A couple of years ago, I worked with Dr Lisa Law on this project. We interviewed people in Smithfield, a suburb of Cairns, and came up with some interesting findings. It was particularly interesting to see just how much time and love people invest in their yards, and what influences they brought from other places they had lived previously.
Dr Lisa Law presents: The Tropical Backyard
Date: Thursday 25th July
Time: 5:30pm for wine and cheese, lecture 6.00pm-7:00pm
Place: Crowther Lecture Theatre, James Cook University, Cairns.
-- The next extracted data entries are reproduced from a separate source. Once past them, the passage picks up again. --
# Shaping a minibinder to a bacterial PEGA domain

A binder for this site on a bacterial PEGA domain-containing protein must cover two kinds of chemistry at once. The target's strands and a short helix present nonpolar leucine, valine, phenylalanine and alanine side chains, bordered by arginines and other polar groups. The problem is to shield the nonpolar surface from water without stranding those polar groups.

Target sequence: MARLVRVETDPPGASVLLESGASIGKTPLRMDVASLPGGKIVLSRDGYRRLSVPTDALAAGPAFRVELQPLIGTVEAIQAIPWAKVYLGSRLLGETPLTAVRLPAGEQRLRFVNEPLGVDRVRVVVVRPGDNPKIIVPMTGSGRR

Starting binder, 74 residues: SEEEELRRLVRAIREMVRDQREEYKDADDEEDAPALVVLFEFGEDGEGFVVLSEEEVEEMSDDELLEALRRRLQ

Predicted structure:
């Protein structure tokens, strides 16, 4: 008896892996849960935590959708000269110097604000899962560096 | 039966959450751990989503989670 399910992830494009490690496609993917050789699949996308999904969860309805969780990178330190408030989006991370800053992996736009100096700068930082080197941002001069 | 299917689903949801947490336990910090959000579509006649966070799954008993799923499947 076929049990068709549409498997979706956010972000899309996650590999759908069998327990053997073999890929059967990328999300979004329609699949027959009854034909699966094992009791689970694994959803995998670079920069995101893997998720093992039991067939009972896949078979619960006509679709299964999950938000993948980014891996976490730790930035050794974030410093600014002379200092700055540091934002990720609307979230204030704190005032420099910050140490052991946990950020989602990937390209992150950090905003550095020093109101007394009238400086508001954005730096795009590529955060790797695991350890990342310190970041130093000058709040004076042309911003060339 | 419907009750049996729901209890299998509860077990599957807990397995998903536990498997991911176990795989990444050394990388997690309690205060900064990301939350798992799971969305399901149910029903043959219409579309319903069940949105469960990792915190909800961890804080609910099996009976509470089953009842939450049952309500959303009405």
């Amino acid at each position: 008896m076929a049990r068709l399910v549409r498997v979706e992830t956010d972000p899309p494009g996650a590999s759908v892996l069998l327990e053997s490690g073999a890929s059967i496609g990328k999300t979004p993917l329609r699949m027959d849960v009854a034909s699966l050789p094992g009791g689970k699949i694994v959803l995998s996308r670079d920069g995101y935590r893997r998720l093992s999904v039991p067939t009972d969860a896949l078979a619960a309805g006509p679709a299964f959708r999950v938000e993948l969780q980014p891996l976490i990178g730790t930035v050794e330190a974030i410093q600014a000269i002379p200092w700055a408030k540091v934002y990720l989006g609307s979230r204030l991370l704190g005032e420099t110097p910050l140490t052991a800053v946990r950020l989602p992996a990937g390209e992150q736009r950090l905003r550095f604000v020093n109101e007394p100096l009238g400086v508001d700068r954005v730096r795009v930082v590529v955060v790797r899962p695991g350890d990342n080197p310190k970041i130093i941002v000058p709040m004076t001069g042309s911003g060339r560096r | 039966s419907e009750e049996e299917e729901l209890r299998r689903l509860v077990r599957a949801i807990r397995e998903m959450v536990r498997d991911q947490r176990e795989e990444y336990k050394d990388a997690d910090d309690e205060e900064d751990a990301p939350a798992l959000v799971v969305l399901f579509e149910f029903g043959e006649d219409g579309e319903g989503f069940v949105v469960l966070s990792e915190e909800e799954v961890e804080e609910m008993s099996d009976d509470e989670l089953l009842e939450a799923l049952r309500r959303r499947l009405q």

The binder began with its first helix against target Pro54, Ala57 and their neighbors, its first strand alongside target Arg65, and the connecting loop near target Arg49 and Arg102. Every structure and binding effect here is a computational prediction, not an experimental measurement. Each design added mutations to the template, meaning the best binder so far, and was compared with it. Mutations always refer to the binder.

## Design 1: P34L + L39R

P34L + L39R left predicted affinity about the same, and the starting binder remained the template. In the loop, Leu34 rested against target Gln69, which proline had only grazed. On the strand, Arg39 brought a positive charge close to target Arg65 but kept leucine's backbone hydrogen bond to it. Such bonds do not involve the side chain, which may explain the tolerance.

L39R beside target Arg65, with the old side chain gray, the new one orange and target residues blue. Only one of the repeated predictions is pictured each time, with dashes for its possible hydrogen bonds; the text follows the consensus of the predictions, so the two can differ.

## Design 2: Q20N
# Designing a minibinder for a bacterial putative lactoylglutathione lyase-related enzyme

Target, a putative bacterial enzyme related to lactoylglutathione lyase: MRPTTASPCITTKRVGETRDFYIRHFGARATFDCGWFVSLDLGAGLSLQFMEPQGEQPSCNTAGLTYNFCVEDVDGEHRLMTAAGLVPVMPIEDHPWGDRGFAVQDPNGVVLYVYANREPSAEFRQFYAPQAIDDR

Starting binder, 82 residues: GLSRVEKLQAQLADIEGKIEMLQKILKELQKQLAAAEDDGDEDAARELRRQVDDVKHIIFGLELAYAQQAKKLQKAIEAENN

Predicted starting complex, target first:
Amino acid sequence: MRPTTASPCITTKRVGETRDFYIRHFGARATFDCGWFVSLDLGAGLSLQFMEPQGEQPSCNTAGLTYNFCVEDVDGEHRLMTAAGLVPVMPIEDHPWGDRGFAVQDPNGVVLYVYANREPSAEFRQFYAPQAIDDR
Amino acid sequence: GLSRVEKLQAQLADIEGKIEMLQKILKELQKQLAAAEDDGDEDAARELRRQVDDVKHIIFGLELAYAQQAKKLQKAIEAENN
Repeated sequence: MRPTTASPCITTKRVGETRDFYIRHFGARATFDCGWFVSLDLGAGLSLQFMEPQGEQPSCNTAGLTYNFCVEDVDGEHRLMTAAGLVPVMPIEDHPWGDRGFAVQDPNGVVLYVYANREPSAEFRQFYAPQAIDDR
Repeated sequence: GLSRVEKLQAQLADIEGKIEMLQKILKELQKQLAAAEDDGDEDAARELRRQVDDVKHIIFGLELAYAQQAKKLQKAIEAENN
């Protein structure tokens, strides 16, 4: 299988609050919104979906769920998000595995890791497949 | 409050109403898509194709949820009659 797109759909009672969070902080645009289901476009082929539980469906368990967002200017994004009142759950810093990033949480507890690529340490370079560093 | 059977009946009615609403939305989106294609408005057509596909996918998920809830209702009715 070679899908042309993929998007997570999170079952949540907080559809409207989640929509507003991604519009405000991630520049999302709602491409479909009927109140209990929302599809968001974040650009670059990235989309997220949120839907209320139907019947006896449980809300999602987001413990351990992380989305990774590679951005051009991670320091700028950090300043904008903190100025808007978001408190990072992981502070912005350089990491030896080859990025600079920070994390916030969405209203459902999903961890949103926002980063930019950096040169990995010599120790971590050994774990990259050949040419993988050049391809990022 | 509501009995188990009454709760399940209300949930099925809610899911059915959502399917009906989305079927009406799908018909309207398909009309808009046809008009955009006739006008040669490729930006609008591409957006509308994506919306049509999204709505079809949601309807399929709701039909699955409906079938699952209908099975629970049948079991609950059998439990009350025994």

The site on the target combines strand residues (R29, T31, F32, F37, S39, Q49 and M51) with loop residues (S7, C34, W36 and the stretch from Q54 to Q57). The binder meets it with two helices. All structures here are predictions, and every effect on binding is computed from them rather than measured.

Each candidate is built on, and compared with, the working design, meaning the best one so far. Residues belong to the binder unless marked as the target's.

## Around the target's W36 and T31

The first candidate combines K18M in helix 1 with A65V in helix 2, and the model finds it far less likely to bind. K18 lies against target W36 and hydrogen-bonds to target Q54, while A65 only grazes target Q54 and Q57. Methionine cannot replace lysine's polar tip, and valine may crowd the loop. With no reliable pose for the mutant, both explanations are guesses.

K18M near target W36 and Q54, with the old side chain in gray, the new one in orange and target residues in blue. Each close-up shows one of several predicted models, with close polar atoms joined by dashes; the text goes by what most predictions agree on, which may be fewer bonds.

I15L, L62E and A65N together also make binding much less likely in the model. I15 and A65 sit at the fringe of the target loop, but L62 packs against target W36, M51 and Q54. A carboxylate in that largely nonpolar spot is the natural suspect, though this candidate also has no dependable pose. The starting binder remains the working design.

Or RSVP to Carly McKaskill by Tuesday 23rd July on 4042 1211
SUMMARY:
Domestic yards and gardens are everyday places that express people’s social, cultural, and environmental identities. They are also places where people's interactions with nature are engaged with and worked out. This talk elaborates a pilot study of the backyard as an important urban environmental place in a small but ethnically diverse neighbourhood in Cairns. Although the pilot study set out to understand how residents manage mosquito breeding sites for dengue fever prevention, this talk explores the broader issue of how residents make sense of their backyards, especially in terms of how they relate to them as ‘tropical’. Living in Cairns means managing a dearth/excess water during the dry/rainy season, dealing with new kinds of ‘pests’ and being critically conscious of the southern bias of Australian garden retailers and house/garden magazines. These experiences are framed within a longer tradition of tropicality, or a (western) way of making sense of/imagining tropical regions.